24-26 mai 2012 Colloque RRENAB Le Lecteur
Dire que la coopération du lecteur est constitutive de la construction du sens du texte biblique, c’est désormais enfoncer une porte ouverte. Mais quel lecteur ? Pour élaborer une théorie de la réception ou du reader response, la narratologie a introduit la distinction entre narrataire, lecteur implicite et lecteur réel, celui-ci étant tantôt les premiers lecteurs destinataires historiques de l’écrit, tantôt le lecteur actuel du récit. La distinction entre lecteur implicite et lecteur réel pose cependant une série de problèmes qui méritent d’être étudiés de manière approfondie. On pourrait les évoquer en formulant quelques tensions.
- Les théoriciens de la narratologie n'ont pas une définition unique du lecteur implicite: une clarification n'est-elle pas utile?
- Le lecteur implicite construit par le récit est-il nécessairement une figure unique ou peut-il revêtir des formes diverses ?
- L’analyse narrative utilise-t-elle seulement des critères textuels pour déterminer la construction du lecteur par le récit ou d’autres éléments jouent-ils un rôle (autorité d’un auteur, d’une équipe, d’un ouvrage de théorie littéraire, …) ?
- Le lecteur implicite en tant que figure idéale et artificielle n’est-elle pas une création du lecteur réel dont le rôle est souvent sous-estimé ?
- Le travail du narratologue se limite-t-il à dégager la construction du lecteur implicite ou doit-il aller jusqu’à élaborer des critères pour ‘traduire’ ce résultat pour des lecteurs réels, pour lesquels, après tout, le texte a été écrit ?
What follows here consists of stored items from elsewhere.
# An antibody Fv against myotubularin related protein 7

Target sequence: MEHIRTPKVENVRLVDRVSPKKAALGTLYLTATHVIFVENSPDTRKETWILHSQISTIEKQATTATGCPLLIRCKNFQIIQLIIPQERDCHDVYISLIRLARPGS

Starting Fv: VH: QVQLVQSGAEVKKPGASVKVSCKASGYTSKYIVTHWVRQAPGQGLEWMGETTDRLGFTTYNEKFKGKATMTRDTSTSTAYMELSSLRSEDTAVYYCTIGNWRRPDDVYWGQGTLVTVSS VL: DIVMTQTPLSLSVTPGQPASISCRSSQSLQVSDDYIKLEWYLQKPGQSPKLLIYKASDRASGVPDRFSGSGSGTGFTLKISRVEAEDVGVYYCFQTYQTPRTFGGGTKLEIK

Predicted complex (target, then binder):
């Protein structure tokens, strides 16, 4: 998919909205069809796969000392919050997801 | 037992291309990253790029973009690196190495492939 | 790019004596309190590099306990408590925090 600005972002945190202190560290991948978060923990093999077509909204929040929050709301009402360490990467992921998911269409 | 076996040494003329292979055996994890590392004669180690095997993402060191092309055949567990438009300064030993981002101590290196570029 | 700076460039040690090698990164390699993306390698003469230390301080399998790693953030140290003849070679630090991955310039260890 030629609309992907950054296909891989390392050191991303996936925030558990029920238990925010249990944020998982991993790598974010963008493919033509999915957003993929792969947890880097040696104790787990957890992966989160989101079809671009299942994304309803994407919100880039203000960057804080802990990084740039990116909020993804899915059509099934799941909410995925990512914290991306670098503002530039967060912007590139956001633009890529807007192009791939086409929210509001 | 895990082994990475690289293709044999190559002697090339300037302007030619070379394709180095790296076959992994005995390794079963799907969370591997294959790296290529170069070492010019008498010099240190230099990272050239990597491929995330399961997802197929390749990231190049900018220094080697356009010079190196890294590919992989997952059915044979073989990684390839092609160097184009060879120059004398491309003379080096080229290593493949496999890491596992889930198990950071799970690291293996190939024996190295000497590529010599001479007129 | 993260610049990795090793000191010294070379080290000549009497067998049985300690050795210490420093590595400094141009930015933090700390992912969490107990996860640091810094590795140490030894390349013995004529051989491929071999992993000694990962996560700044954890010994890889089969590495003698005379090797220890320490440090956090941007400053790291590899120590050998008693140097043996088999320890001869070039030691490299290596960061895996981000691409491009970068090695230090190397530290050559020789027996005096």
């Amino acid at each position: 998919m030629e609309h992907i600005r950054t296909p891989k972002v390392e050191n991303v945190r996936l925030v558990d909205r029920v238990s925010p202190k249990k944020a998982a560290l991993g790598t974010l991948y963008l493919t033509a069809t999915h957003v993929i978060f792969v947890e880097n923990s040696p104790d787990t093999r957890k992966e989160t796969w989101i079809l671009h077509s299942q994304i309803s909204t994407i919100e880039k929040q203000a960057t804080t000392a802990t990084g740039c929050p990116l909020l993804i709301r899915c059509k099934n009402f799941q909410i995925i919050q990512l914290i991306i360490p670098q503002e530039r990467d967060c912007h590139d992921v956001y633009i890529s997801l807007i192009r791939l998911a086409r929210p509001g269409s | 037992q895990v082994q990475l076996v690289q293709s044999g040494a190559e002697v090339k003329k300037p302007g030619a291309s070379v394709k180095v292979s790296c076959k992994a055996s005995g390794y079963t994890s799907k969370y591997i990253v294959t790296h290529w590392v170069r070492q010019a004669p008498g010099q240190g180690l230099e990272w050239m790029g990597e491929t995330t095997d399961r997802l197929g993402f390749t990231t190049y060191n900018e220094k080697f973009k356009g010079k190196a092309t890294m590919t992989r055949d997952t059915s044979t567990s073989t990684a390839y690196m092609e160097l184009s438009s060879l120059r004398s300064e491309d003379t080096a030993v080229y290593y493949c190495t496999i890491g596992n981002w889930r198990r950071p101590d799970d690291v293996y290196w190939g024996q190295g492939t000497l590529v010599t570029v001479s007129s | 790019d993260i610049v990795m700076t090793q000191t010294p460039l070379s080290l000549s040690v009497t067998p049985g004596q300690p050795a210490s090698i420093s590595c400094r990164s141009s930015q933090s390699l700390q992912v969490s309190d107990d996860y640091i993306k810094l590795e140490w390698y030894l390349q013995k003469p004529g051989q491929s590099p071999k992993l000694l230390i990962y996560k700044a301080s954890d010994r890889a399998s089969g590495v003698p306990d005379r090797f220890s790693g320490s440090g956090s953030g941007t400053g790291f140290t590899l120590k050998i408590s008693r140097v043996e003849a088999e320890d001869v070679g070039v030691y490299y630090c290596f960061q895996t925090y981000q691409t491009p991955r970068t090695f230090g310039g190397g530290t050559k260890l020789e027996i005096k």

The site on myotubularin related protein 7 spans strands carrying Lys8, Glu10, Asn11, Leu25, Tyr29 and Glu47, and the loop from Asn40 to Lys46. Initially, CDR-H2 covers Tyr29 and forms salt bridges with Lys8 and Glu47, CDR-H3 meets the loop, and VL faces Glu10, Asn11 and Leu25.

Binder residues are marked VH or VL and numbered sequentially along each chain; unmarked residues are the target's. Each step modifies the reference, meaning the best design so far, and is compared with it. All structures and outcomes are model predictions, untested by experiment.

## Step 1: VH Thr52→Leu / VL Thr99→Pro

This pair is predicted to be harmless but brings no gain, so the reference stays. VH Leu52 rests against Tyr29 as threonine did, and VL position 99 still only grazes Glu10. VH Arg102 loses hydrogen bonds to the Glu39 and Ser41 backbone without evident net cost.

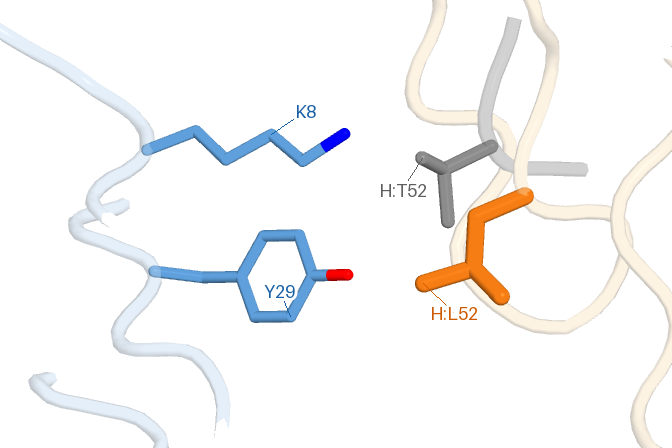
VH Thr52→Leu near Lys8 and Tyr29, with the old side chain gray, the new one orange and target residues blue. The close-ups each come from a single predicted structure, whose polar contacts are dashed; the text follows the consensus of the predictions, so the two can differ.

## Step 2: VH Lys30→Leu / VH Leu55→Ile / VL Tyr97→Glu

- Comment trouver un équilibre entre les pôles du triangle « lecteur implicite – lecteur historique – lecteur actuel » ?
- Pourrait-on penser à un enrichissement mutuel de la méthode narrative qui met en évidence le lecteur implicite et d’autres méthodes synchroniques qui envisagent explicitement le lecteur réel actuel (approches psychanalytique, libérationniste, féministe, canonique,…) ?
- Parler d’un lecteur réel – quelle que soit la définition qu’on en donne –avec ses conventions littéraires, culturelles et sociales n’oblige-t-il pas à réintroduire la dimension historique dans l’analyse narrative ?
En bref, en s’intéressant de près au lecteur, l’exégèse narrative se voit confrontée à un grand défi : se prononcer sur les limites de sa propre discipline.